Subramanian Lab Research
We are interested in how micron-length scale structures that are critical for cellular signaling emerge from the collective activity of nanometer sized proteins. We address this question in the context of microtubule organization for (1) cell division and (2) Hedgehog signal transduction
We primarily use a reconstitution-based approach and ‘reconstruct’ sub-reactions of these cellular pathways in vitro from purified components to decipher the fundamental rules that govern their spatial-temporal organization and function. We employ a wide range of experimental approaches, integrating information from cutting edge single-molecule approaches, high-resolution microscopy, structural methods, and biochemical and cellular read-outs.
Through these studies, our goal is to understand the molecular mechanisms relevant to developmental disorders and cancer biology.
How does a dividing cell find its center?

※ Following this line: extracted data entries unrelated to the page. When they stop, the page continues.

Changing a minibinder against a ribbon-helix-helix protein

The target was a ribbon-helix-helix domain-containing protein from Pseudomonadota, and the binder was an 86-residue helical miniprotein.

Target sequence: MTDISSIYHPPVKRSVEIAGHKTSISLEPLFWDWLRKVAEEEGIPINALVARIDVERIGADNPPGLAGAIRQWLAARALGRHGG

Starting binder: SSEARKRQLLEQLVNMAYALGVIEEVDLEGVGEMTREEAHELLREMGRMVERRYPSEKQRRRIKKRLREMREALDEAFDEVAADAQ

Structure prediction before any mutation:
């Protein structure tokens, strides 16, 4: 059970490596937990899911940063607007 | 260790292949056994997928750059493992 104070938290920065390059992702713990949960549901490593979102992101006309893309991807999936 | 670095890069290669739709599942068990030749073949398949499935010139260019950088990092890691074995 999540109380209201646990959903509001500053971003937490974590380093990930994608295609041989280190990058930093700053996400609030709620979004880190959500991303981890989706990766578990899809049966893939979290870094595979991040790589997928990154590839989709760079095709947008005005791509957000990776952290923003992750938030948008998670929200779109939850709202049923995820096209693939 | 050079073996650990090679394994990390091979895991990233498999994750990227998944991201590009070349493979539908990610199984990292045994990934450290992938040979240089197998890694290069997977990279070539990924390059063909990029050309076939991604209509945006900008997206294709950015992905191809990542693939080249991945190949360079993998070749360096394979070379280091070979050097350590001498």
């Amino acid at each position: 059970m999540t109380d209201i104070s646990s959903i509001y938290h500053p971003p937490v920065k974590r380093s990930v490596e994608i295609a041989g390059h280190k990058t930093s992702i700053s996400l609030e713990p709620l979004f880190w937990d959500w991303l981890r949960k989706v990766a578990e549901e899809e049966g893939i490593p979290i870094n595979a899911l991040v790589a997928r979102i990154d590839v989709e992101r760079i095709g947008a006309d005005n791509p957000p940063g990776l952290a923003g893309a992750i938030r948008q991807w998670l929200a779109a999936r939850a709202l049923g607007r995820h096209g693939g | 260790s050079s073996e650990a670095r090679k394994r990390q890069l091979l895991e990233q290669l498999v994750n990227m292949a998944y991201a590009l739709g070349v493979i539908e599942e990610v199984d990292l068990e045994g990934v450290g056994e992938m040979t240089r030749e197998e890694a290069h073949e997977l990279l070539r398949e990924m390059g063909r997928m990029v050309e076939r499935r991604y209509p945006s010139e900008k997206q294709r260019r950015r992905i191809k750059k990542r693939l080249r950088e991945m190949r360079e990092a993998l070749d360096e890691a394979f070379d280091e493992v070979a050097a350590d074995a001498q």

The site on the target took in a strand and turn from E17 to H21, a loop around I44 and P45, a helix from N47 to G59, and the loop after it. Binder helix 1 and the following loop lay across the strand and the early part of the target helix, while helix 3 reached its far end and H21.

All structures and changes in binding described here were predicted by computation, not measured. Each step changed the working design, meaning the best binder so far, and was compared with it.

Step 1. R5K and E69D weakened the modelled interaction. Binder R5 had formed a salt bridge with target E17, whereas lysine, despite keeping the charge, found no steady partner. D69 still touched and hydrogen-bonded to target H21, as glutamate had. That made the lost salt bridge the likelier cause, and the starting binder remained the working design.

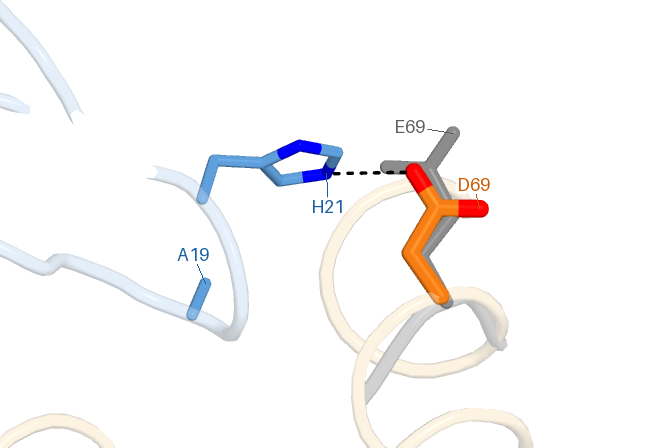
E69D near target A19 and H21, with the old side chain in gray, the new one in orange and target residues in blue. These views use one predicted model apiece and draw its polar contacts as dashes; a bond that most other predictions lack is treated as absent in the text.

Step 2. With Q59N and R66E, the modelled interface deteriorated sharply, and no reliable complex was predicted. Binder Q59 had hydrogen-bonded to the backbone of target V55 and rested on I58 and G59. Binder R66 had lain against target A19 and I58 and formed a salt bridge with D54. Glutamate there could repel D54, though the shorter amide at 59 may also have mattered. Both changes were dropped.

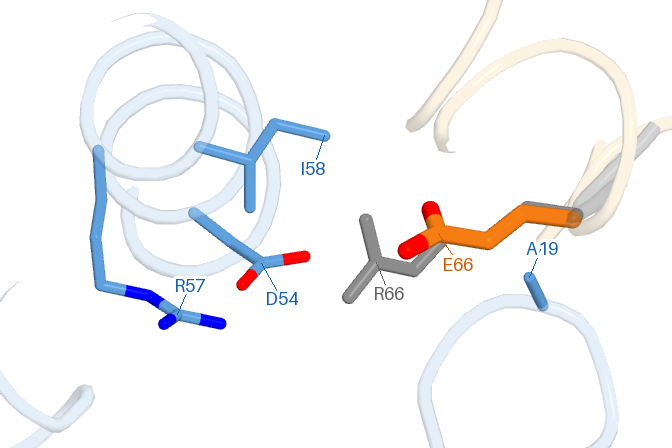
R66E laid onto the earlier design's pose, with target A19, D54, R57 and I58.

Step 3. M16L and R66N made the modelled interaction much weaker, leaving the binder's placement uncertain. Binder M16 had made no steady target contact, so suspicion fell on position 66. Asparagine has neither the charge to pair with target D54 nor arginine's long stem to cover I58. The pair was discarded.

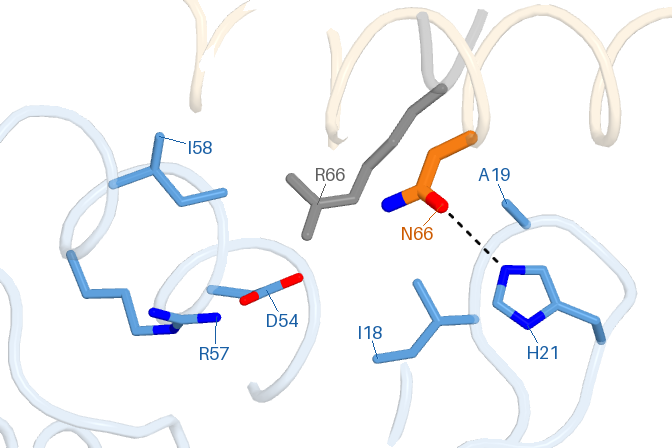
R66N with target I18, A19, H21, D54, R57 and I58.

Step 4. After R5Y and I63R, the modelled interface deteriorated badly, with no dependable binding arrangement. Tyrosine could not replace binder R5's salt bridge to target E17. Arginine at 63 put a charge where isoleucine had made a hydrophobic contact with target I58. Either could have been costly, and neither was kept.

Genome integrity relies on the accurate partitioning of chromosomes during cell division. The spindle midzone is an antiparallel array of microtubules that assembles at the cell center in anaphase and provides the spatial cues that precisely position the cell cleavage furrow. We aim to decipher the mechanisms that govern the organization of the spindle midzone.
Since overlapping microtubule arrays are ubiquitously observed in several cellular contexts such as in neurons and in plant cells, we expect these studies to inform on the fundamental rules that govern the organization of microtubules into well defined arrays for distinct functions.
How is the primary cilium organized for Hedgehog signaling?
The evolutionarily conserved Hedgehog pathway is critical for embryonic development and disrupted in a growing number of tumors. In vertebrates this vital signaling pathway requires the primary cilium, a microtubule-based organelle that acts as a cellular antenna.
It is well established that defects in cilium structure result in aberrant signaling. This surprising finding raises some important questions: How is the primary cilium architecture specialized for Hedgehog signaling? How are signal transduction components spatially localized and precisely regulated within the cilium?
Our long-term goal is to provide insights into these outstanding questions by using two complementary approaches:
(i) in vitro reconstitution of key pathway sub-reactions and
(ii) quantitative live cell imaging of pathway components.
Imaging the dynamics of complex microtubule arrays by Atomic Force Microscopy (AFM)
In this new research direction, we aim to directly visualize the dynamics of complex micron-scale microtubule arrays with single microtubule and protofilament resolution.
By adapting AFM to bridge the spatial-temporal resolution gap between light and electron microscopy, we hope to gain new insights into the mechanisms that assemble and disassemble complex cellular microtubule arrays.